(Collected data entries)
*** Begin section ***

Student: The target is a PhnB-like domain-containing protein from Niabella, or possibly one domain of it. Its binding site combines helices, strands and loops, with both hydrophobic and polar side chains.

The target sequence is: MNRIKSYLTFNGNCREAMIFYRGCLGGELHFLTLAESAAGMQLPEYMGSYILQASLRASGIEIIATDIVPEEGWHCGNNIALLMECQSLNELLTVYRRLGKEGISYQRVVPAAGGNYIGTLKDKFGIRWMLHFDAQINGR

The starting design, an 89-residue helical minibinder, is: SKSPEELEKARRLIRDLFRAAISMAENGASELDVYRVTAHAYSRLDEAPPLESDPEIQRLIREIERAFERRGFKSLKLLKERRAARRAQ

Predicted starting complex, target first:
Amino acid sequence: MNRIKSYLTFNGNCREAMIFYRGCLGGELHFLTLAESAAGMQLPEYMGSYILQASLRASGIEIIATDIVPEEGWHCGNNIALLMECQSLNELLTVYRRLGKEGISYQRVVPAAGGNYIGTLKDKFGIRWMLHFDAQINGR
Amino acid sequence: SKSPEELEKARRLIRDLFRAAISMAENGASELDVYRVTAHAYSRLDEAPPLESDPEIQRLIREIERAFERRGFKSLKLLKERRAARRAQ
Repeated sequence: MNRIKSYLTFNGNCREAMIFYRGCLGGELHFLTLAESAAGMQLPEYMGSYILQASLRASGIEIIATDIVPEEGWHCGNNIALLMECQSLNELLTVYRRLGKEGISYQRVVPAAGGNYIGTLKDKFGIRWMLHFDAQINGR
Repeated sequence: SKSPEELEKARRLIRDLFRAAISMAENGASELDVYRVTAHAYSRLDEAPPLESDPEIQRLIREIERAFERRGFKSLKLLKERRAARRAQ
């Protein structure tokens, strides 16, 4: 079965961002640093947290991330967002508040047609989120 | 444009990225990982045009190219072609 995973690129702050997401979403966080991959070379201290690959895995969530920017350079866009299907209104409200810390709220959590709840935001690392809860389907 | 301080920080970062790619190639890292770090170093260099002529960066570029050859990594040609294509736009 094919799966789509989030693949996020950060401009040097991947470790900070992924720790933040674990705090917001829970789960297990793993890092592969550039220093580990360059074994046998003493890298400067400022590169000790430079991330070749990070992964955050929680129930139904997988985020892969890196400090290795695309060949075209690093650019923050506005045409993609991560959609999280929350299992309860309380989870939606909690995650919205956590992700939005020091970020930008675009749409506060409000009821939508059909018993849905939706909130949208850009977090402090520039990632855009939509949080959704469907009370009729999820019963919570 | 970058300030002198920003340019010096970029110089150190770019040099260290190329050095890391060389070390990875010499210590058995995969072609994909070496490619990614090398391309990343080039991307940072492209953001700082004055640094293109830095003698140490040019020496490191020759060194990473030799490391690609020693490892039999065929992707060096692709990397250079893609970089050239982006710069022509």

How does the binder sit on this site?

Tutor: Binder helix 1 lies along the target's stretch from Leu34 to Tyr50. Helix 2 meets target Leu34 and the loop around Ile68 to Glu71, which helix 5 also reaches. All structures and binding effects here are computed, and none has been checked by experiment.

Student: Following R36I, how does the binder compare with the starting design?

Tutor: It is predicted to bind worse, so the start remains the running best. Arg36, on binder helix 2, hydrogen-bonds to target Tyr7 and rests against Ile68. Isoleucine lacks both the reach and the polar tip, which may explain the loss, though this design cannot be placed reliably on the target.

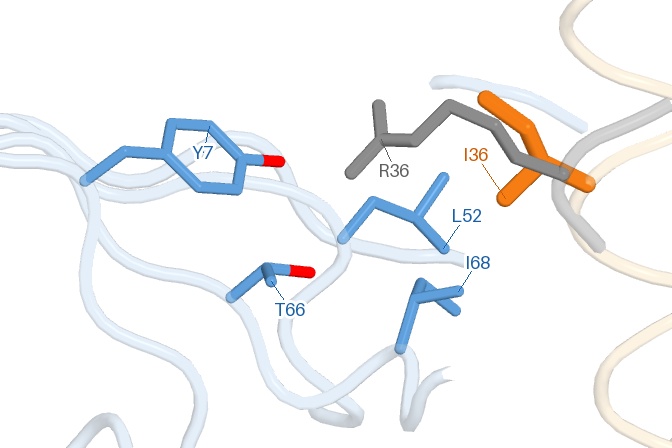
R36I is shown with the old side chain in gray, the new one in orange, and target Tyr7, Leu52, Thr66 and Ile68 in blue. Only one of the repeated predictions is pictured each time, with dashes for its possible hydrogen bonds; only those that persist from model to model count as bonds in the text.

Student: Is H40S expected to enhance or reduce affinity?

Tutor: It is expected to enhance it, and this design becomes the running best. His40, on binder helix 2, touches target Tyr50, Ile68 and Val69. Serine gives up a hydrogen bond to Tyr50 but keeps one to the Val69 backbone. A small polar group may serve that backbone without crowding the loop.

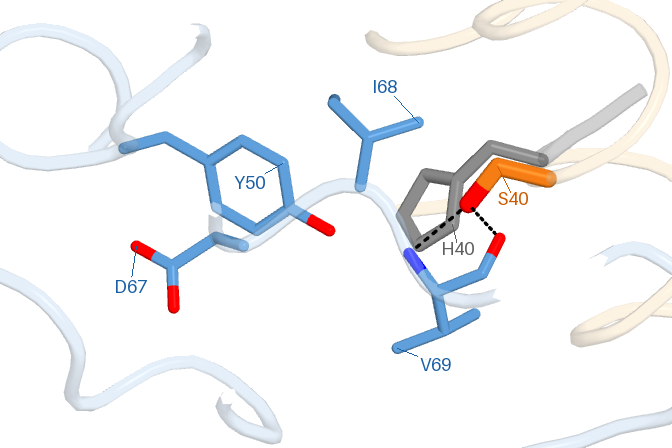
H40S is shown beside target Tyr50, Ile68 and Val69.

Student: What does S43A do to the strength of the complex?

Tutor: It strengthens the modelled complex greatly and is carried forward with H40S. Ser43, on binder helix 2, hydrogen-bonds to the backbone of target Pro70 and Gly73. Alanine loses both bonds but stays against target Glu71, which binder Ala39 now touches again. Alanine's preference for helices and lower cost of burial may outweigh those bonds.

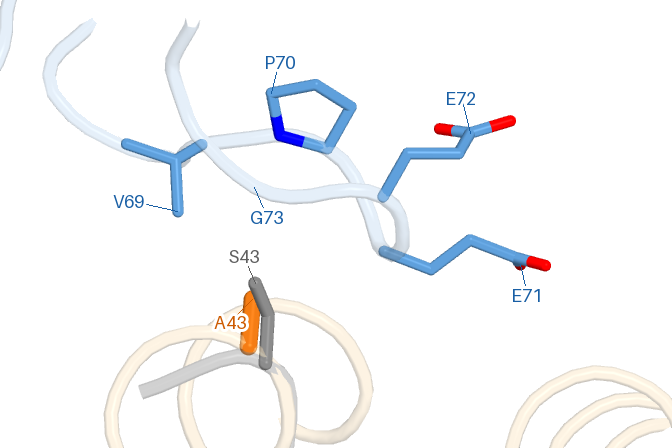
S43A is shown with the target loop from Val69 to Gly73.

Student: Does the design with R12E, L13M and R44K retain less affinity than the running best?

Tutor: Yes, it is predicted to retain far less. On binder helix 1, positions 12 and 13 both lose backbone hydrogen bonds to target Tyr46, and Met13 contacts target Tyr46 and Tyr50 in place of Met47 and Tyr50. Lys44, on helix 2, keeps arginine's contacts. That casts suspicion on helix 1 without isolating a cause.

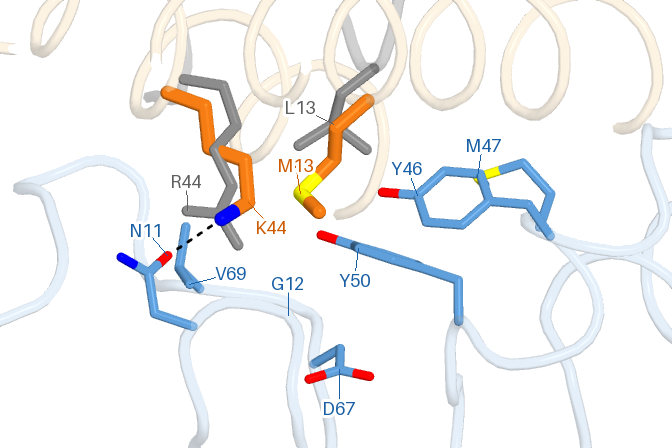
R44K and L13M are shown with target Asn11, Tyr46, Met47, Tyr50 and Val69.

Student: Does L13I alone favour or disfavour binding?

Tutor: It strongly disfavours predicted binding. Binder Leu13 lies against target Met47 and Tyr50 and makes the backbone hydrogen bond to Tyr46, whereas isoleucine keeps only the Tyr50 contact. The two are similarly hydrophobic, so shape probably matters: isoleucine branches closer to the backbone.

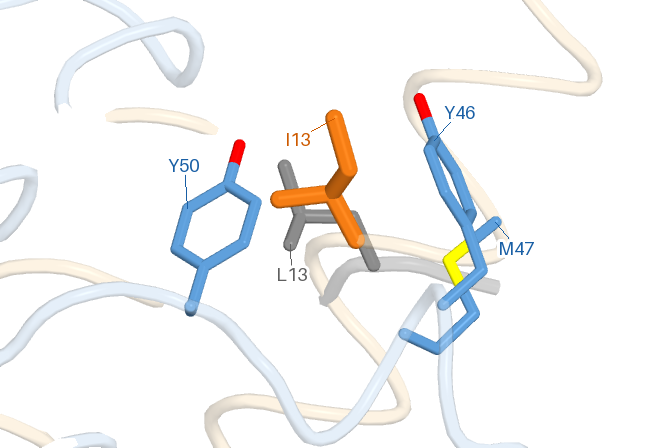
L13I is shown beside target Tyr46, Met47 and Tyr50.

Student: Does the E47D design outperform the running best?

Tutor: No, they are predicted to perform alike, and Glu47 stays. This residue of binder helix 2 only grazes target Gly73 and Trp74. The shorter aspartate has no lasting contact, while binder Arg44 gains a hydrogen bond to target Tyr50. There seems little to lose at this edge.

*** End section ***

### Work request
Figure out the number of lines above in which the string "hydrophobic" appears. Only the number should be given.

### Problem solution
2